I unfortunately missed the original post. However, if you are having trouble
cutting PCR products after amplification and don't want to buy new primers
with more bases on them, then you can use a Methods in Enzymol.
method--ligate the PCR products together and then digest with the
restriction enzymes and then subclone the products. This will also work
with 1/2 restriction sites of 6-mer palindromic sites.(V. Jung et al.,Meth. in
Enzymol. 218:357-62, 1993).
---
Jody K. Hirsh
Northwestern University, Chicago, IL. USA
jkh...@nwu.edu
Anthony Tomlinson
name stands
for Never Cuts. Just try the usual things, especially overnight digests
with
a small excess (5-10 fold) of enzyme.
Anthony.
gerry oneill
This may be due to the dam methylation status of the DNA sourse; ie
dam +ve plasmid DNA
NdeI cannot restrict dan+ve DNA but its isochizomer Dpni can
gerry
Ashok Aiyar
NdeI recognizes and cuts "CA/TATG". There is neither a dam methylation
site within that sequence, nor is NdeI an isoschizomer of DpnI,
which recognizes and cuts "GAm/TC" (where Am is an N6 methylated dA).

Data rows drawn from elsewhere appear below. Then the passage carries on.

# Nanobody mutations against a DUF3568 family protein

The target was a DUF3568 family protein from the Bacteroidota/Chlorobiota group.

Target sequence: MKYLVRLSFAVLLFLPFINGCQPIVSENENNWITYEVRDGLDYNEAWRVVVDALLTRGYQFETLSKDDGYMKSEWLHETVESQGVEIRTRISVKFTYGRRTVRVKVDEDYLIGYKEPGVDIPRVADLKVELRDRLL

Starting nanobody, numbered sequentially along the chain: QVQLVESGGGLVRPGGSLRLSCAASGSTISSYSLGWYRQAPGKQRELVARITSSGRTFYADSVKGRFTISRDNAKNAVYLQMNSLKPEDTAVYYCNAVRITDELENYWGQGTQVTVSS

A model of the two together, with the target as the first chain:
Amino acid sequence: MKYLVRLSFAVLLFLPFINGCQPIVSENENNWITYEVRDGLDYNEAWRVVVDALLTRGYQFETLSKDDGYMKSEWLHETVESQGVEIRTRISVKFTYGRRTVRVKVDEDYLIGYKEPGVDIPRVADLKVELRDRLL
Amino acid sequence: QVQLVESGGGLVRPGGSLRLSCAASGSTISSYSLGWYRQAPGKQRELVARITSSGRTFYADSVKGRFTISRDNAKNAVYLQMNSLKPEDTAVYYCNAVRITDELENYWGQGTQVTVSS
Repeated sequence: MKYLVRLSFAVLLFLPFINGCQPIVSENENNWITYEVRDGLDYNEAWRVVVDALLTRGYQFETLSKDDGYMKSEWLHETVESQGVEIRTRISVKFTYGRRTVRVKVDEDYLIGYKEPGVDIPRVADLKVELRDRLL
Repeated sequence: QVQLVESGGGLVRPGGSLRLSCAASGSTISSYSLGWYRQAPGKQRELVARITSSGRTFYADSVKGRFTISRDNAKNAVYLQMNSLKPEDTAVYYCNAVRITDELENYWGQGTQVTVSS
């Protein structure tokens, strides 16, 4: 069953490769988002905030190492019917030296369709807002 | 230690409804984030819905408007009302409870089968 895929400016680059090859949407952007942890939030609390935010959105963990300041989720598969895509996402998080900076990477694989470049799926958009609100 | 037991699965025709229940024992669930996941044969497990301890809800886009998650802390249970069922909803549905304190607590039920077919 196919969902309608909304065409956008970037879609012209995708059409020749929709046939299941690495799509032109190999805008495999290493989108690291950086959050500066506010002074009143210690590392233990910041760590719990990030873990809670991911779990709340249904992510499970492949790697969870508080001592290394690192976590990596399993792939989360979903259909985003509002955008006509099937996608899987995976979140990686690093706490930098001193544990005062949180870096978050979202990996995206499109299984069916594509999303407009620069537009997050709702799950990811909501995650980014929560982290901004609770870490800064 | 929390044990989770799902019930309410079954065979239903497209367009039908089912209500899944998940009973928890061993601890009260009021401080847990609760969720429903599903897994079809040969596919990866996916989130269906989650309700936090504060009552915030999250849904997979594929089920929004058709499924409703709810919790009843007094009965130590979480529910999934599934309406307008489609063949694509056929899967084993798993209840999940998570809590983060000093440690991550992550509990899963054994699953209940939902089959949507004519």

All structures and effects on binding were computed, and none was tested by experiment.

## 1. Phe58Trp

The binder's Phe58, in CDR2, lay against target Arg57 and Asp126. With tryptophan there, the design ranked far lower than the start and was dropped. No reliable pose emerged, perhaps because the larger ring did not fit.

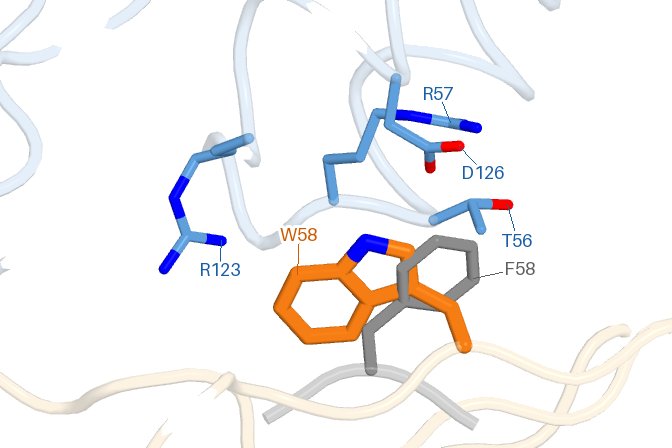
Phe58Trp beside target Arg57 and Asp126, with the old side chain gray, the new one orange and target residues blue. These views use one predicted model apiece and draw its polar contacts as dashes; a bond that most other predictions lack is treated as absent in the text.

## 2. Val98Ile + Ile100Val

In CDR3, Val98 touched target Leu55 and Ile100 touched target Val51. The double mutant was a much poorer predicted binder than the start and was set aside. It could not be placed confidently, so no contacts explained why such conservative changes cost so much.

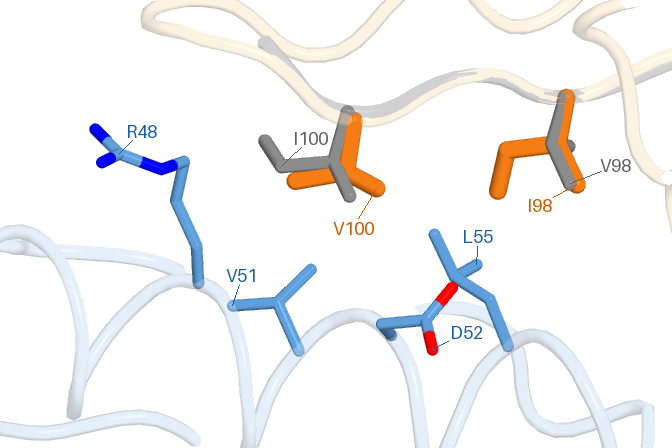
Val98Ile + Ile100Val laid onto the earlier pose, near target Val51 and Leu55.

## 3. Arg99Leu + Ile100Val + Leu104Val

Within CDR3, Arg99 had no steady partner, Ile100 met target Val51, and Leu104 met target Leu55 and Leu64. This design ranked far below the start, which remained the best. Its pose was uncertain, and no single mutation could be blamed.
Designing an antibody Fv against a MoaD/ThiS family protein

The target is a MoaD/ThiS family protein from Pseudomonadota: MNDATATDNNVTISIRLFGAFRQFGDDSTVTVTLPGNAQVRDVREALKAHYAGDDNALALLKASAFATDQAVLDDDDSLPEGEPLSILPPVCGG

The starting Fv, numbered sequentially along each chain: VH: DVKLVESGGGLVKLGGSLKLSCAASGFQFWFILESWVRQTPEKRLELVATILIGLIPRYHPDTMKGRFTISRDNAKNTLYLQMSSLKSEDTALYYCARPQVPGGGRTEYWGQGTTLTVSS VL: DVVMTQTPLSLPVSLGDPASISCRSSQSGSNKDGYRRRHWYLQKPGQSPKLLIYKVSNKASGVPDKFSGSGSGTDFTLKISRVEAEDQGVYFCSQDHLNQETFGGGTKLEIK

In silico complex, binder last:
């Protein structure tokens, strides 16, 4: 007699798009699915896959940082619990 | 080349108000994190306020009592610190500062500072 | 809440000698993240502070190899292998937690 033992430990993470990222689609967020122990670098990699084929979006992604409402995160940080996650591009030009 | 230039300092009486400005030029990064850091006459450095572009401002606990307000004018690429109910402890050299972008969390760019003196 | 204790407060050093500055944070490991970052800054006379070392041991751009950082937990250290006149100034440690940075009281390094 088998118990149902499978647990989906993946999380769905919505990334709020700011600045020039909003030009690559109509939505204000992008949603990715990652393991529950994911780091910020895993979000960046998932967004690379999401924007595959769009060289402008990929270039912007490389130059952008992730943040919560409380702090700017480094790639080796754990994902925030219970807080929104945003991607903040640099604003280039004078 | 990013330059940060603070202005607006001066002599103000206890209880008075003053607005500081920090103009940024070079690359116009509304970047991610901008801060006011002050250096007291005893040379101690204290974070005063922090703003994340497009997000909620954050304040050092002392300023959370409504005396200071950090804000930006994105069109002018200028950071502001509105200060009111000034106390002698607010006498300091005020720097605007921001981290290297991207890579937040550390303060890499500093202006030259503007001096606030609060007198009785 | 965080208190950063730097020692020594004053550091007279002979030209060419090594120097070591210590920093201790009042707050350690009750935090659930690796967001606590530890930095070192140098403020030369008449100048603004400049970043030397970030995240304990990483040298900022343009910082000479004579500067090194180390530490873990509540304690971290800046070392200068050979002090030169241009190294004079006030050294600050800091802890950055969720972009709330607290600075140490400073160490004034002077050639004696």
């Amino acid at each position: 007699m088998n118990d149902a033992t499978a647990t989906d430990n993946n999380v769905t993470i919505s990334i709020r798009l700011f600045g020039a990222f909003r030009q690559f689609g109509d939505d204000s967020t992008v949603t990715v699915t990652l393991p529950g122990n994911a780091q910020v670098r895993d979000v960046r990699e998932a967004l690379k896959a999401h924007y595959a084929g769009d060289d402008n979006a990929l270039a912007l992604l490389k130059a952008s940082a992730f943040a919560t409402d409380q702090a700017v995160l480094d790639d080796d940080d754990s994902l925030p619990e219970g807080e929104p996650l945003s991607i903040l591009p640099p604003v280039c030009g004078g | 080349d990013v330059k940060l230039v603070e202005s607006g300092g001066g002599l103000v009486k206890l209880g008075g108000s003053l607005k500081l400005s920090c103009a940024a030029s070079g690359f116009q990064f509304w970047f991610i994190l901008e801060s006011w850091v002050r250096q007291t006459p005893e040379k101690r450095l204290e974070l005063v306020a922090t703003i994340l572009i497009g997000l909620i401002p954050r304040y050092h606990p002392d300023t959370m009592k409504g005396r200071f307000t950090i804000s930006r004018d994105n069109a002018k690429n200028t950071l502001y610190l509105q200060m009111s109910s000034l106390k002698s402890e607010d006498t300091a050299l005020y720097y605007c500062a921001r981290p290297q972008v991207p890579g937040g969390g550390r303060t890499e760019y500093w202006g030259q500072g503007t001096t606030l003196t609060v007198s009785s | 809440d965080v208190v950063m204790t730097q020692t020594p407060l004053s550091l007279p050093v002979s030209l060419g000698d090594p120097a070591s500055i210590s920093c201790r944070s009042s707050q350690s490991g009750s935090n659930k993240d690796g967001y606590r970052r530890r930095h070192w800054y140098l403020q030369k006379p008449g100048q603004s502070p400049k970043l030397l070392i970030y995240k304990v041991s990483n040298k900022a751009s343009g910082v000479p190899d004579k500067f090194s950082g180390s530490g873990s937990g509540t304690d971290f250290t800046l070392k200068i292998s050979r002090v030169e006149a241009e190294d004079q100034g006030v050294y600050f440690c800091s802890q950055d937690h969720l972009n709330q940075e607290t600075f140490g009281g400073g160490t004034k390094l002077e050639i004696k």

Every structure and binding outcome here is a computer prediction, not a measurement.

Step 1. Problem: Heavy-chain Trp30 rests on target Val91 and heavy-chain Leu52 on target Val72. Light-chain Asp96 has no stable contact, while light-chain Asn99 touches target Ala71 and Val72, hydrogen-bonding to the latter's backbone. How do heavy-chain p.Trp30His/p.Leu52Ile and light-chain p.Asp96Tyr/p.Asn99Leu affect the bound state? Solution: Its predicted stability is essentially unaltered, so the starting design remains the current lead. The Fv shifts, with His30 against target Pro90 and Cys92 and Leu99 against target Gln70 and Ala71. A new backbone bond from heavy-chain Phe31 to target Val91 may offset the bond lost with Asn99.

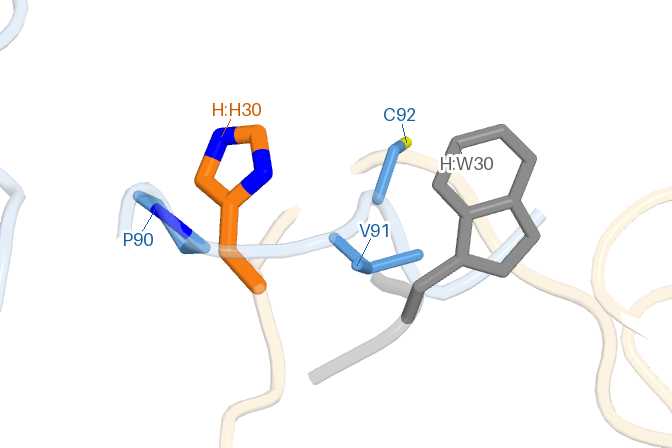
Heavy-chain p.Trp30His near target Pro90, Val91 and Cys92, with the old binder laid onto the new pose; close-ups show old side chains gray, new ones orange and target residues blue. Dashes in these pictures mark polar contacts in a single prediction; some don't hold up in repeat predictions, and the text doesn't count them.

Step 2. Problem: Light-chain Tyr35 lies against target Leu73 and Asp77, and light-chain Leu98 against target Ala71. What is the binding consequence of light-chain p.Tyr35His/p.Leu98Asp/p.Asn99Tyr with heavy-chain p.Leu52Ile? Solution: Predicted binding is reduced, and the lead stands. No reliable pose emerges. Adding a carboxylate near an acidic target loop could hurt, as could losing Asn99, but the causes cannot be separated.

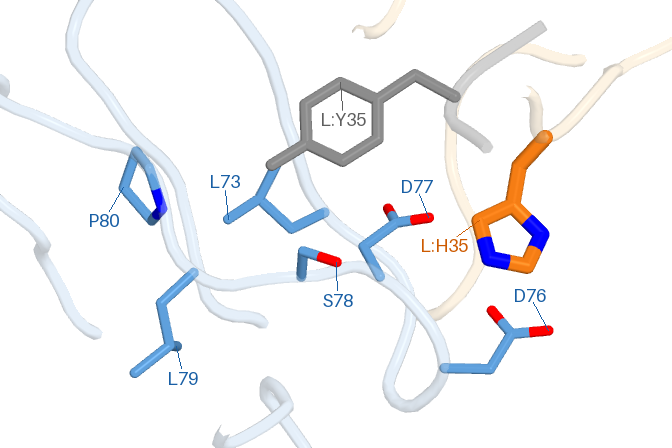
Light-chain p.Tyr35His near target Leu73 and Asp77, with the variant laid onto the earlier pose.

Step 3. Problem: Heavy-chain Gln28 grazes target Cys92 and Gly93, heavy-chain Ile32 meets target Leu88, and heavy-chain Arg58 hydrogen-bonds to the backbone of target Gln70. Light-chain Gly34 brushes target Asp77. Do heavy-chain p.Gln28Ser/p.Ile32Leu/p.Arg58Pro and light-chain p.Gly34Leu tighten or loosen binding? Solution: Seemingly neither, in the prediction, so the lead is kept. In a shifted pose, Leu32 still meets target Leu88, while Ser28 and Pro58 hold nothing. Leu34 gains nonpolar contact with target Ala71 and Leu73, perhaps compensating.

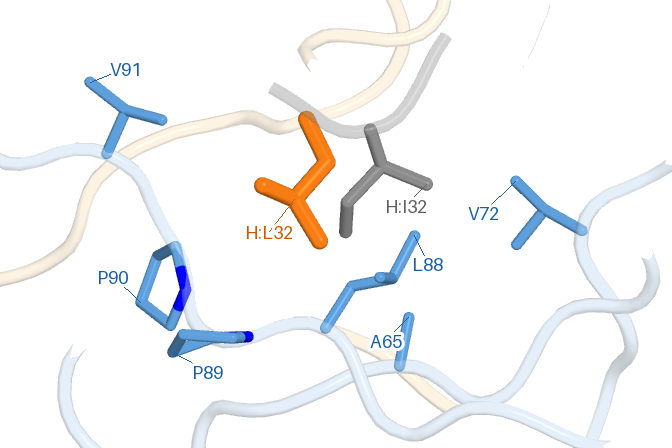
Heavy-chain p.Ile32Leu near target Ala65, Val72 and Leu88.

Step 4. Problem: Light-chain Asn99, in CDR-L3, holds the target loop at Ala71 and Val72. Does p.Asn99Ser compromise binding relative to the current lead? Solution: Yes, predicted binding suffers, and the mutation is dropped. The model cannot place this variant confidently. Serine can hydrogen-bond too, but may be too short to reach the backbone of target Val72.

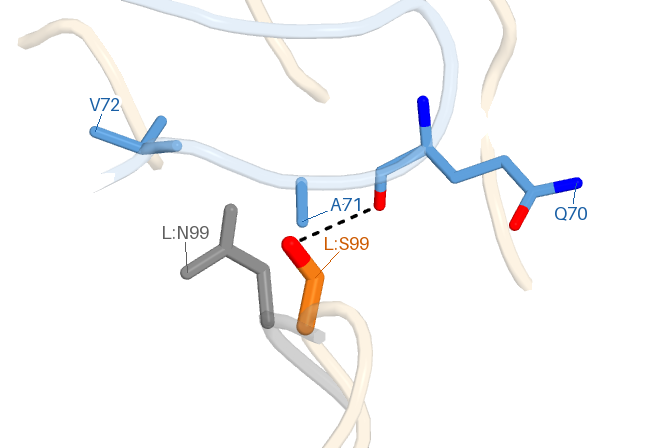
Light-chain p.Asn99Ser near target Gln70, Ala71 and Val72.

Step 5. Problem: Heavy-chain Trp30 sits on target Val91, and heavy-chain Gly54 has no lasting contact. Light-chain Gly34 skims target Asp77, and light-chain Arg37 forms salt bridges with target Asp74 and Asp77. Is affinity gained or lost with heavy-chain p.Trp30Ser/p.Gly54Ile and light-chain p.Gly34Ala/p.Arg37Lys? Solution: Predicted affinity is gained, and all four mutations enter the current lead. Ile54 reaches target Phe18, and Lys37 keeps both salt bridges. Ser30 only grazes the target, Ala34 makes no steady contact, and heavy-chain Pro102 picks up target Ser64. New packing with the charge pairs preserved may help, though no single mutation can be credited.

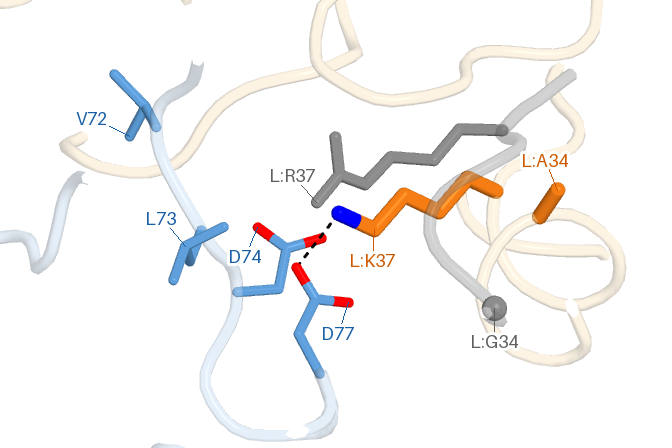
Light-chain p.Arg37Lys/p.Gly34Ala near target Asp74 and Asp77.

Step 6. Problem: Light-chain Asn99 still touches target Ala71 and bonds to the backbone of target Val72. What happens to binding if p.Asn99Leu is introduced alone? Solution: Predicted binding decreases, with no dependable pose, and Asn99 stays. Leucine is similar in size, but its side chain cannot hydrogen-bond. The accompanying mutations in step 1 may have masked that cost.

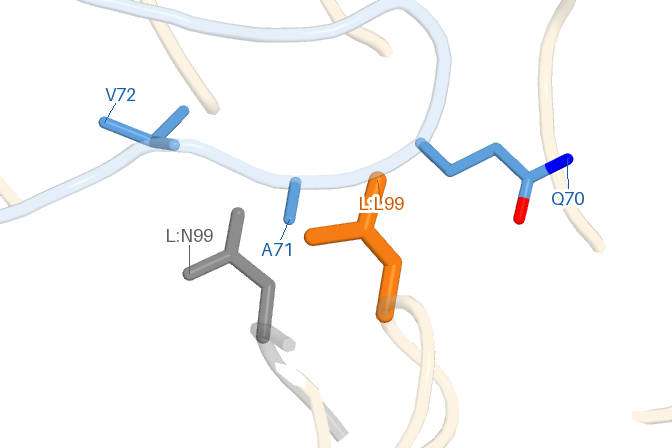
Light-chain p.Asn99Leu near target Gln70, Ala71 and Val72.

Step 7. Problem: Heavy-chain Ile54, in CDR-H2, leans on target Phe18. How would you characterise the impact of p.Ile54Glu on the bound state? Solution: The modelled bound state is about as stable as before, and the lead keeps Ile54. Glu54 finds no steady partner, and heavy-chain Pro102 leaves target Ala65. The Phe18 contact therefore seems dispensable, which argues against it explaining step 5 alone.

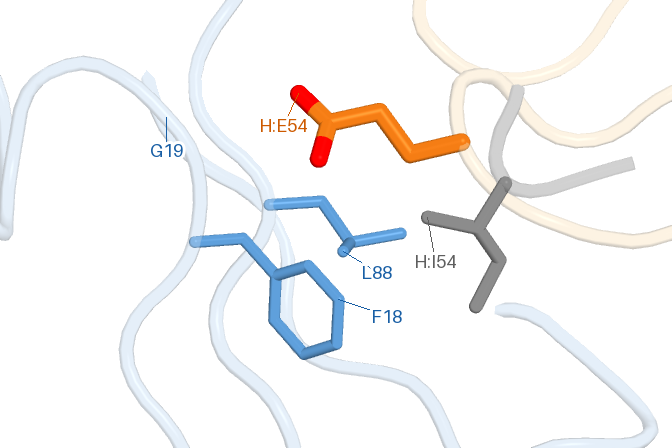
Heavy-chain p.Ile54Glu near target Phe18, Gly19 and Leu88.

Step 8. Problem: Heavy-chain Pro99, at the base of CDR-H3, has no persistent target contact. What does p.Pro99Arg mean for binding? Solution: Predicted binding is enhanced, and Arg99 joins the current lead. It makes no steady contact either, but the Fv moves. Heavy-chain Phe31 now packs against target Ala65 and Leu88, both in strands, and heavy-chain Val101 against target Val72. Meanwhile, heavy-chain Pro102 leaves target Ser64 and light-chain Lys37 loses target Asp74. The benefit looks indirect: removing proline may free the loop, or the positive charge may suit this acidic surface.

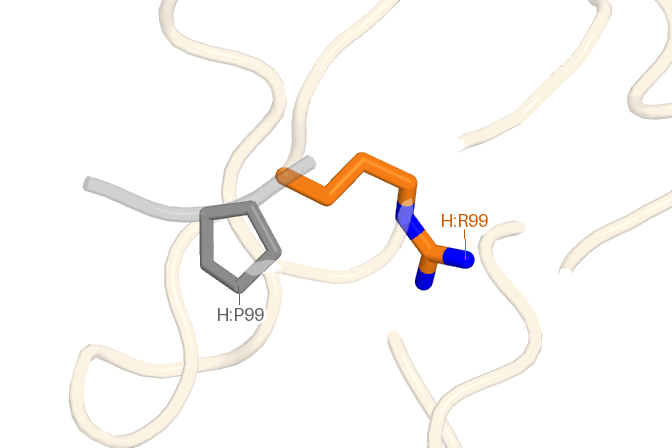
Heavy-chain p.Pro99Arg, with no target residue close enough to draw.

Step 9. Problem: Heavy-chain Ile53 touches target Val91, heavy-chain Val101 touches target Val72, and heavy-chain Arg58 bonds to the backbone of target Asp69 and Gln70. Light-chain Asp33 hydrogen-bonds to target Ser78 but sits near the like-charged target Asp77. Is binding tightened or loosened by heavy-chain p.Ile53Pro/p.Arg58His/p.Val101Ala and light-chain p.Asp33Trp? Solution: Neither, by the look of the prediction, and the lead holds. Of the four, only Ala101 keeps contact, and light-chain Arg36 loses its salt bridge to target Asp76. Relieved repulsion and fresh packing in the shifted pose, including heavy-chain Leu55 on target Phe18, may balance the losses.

NdeI however has a very short half life and is very sensitive to
impurities in the DNA preparation. These contribute to it's being
characterized as "poor" enzyme.
Ashok
--
Ashok Aiyar
Department of Oncology ai...@ebv.oncology.wisc.edu
Univ. of Wisconsin-Madison tel: (608) 262-6697
Dr. Duncan Clark
<ai...@ebv.oncology.wisc.edu> writes
>On 17 Apr 1996 21:56:24 GMT, gerry oneill <10173...@CompuServe.COM> wrote:
>>Ndei cutting problems
>>
>>This may be due to the dam methylation status of the DNA sourse; ie
>>dam +ve plasmid DNA
>>NdeI cannot restrict dan+ve DNA but its isochizomer Dpni can
>
>NdeI recognizes and cuts "CA/TATG". There is neither a dam methylation
>site within that sequence, nor is NdeI an isoschizomer of DpnI,
>which recognizes and cuts "GAm/TC" (where Am is an N6 methylated dA).
I think he meant Nde II which is also present in the Nde I strain and is
an iso. of Mbo I. As Nde I from NEB is recombinant no Nde II will ever
be present in the purified enzyme prep.